If height and weight fall in the part of Road to health, the child is growing well. Standard growth charts (IAP,CDC) are availbile online till 18 yrs of age.
OVERWEIGHT AND OBESITY
Overweight and obesity has also become an global epidemic in children and adolescents. The parents wanting their child look chubby and plump and the cult of junk foods, indoor activities, lack of outdoor sports, consumption of fizz drinks containing tons of sugar and caffein can all contribute to obesity.
The habits formed in childhood affects the health profile in adulthood. Exposure to behavioral risk factors like inadequate physical activity, unhealthy diet, alcohol consumption, smoking (in adolescents) and obesity often persists into adulthood and is associated with accelerated development of cardiovascular disease in adulthood.
Hence the presence of such potentially modifiable risk factors during adolescence are a precursor of poor cardiovascular risk profiles in adulthood.
Recommendations for physical activity according to CDC guidelines.
Children and youth aged 5–17 should accumulate at least 60 minutes of physical activity.
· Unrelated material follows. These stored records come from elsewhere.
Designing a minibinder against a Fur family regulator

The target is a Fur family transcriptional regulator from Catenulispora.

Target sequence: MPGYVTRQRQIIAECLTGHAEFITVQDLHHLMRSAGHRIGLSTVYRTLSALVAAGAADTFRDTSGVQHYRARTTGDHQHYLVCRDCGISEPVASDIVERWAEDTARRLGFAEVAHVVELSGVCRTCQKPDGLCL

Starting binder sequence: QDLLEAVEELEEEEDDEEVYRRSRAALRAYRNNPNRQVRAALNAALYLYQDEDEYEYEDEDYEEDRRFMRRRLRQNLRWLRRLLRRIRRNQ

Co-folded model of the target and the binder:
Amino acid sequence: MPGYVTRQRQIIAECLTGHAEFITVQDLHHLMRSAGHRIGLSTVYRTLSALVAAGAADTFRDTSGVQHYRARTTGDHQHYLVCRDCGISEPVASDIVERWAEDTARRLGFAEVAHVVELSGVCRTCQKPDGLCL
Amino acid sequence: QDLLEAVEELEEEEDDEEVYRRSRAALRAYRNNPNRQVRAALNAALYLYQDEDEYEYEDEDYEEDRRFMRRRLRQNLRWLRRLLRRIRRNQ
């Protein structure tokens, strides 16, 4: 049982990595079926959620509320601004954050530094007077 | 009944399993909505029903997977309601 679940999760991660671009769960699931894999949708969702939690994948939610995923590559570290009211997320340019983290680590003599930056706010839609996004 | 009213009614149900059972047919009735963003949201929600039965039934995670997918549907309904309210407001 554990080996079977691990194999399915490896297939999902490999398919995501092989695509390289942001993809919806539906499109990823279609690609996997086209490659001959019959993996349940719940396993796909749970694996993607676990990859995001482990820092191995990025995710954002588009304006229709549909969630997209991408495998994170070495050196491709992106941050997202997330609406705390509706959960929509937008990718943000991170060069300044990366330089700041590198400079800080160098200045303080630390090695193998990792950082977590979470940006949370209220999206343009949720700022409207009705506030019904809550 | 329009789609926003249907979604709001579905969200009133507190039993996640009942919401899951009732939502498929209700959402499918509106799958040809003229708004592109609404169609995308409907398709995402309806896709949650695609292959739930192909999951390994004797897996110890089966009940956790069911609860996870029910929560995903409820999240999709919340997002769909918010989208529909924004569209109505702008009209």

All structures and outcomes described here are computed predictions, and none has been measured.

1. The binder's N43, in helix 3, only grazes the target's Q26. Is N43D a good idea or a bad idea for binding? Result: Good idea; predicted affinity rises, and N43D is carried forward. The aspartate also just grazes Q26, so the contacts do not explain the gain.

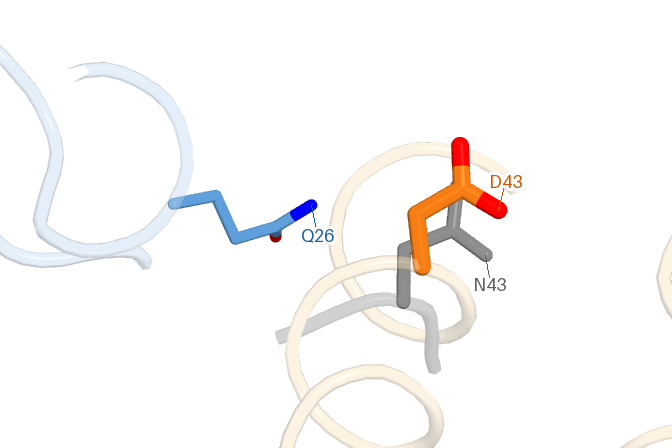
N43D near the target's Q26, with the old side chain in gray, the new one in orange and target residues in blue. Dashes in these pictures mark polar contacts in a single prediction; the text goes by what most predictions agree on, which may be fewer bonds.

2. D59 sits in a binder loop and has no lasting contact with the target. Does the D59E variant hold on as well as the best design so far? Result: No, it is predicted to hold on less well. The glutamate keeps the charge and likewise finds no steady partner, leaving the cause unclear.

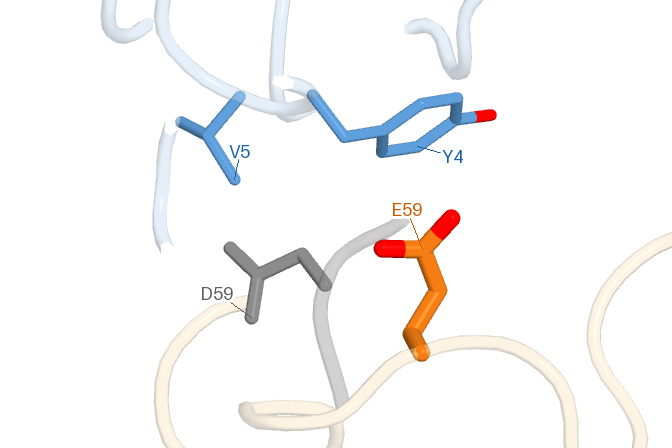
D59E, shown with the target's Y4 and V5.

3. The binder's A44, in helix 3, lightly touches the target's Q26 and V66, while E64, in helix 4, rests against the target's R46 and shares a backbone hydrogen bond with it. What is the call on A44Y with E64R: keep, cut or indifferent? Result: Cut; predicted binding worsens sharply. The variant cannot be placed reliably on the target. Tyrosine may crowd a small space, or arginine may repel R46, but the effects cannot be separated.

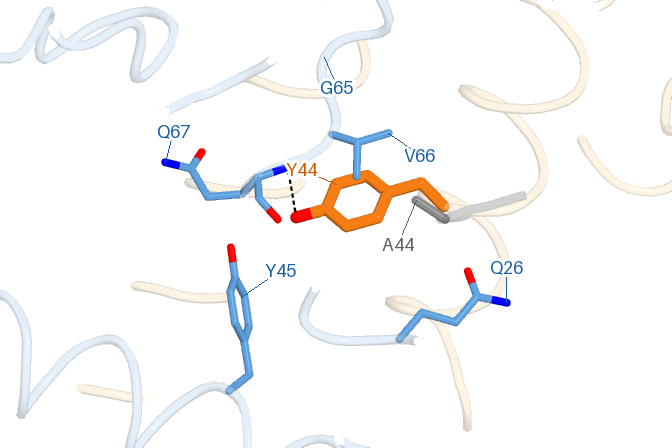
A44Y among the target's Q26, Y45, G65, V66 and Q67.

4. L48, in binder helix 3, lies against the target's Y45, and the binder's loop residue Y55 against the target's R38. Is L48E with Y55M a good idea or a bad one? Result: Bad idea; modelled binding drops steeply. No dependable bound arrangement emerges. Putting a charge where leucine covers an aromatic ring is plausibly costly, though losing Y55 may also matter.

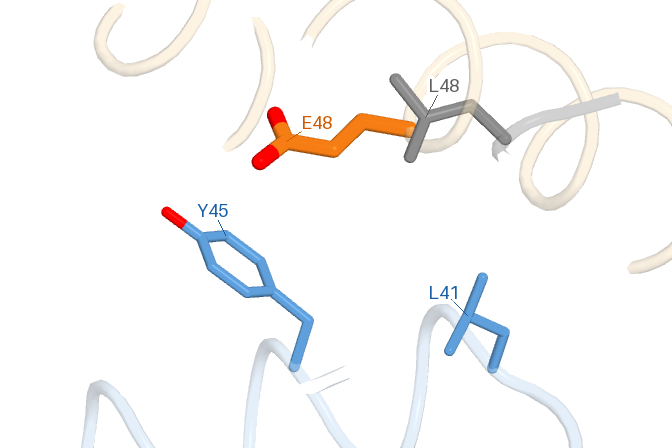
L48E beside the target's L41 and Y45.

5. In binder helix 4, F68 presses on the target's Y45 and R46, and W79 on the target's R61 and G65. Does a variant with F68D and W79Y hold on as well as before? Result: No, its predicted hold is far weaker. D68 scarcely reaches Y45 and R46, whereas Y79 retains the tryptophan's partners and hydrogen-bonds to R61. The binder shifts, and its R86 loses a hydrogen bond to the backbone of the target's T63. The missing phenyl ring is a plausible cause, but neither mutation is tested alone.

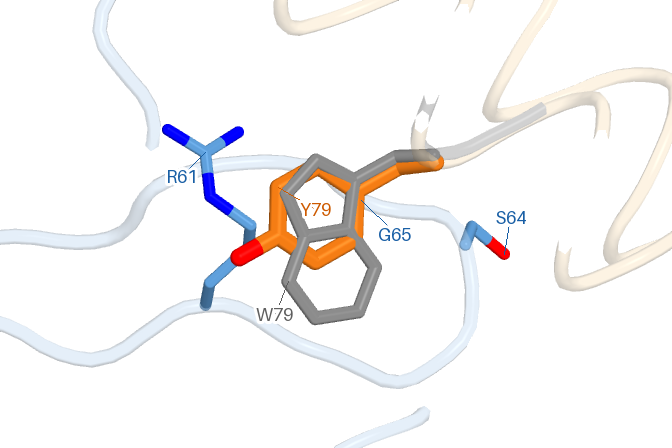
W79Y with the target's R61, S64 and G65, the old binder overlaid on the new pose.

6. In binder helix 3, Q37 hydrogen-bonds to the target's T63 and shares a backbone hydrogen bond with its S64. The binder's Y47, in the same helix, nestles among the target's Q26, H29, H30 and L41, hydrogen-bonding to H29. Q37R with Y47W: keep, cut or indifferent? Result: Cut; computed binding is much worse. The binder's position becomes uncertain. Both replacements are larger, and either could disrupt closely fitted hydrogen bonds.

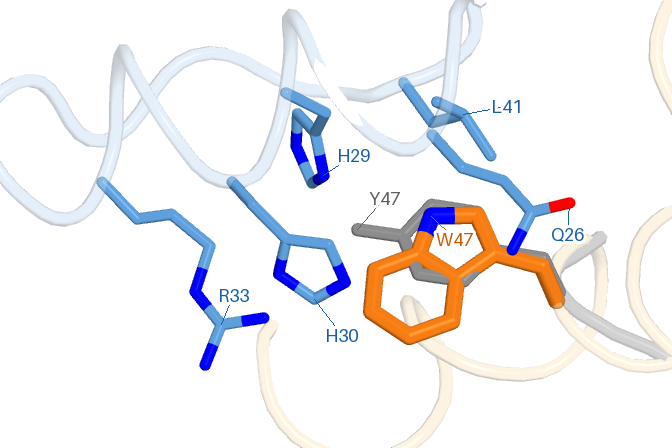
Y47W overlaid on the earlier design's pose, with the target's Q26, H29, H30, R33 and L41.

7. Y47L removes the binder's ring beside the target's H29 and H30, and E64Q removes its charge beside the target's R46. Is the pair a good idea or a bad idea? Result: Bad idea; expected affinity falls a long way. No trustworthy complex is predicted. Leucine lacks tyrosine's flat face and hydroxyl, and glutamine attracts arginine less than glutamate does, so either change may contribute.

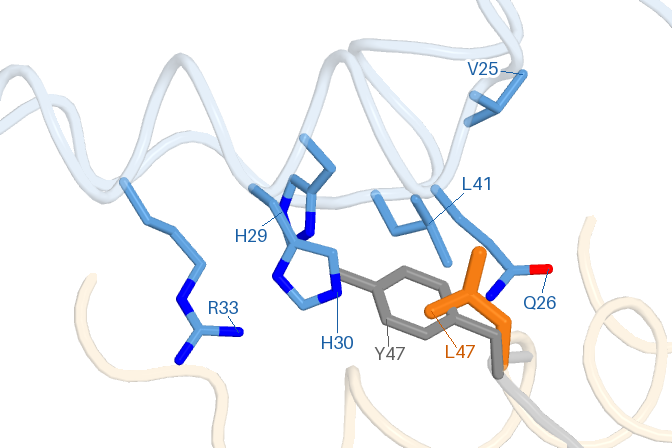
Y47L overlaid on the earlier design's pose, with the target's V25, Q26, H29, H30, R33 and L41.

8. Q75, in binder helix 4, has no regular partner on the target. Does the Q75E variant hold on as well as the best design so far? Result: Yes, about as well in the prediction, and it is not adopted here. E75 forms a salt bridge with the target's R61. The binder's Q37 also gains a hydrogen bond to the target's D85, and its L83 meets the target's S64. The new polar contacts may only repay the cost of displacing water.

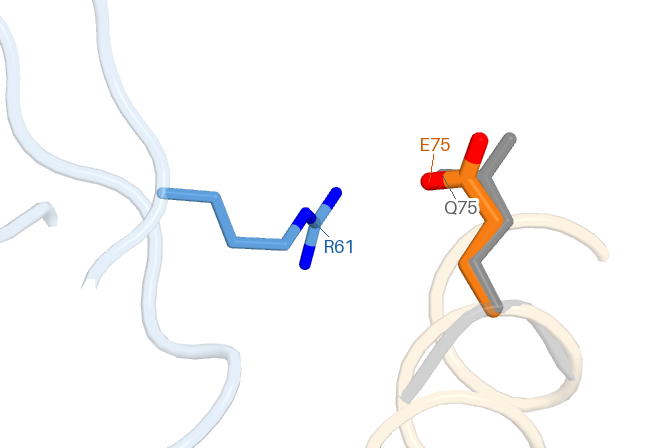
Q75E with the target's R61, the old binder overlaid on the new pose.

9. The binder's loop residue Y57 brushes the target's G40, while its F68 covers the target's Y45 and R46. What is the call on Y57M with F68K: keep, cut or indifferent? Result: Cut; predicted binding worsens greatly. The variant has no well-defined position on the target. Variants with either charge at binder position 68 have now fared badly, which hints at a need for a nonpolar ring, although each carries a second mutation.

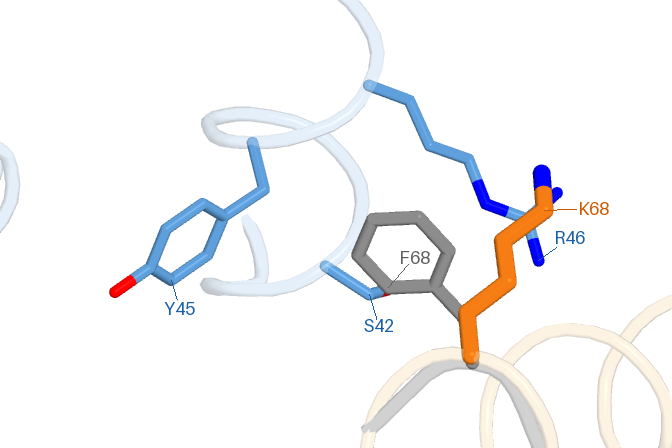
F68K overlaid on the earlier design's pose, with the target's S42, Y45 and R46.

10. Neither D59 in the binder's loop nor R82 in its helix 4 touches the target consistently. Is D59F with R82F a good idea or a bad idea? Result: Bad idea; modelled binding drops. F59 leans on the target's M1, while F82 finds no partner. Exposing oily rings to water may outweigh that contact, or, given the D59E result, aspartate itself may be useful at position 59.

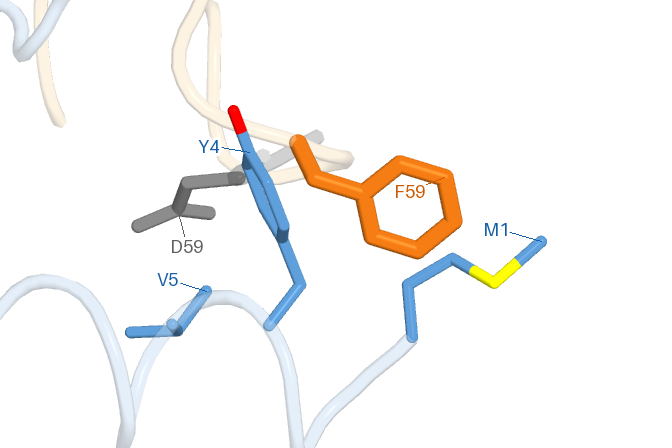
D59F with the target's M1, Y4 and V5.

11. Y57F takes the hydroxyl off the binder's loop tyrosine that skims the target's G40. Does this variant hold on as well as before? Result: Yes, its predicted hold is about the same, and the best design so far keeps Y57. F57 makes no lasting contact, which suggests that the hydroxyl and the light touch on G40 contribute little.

Most of the daily physical activity should be aerobic — Vigorous.
* For this age group, bone-loading activities can be performed as part of playing games, running, turning or jumping.
Television and Video Viewing Time Among Children
Excessive exposure of children to television and videos (viewing time) is associated with impaired childhood development and childhood obesity. In 2001, the American Academy of Pediatrics (AAP) recommended that children watch no more than 1 to 2 hours of “quality programming” per day, and that televisions be removed from children’s bedrooms.
Healthy habits, healthy diet, good food habits and regular exercise all these are essential for children and we as parents must ensure that their wards are inculcating good food habit which will prevent diseases in adulthood and hence pave a way for ROAD TO HELATH.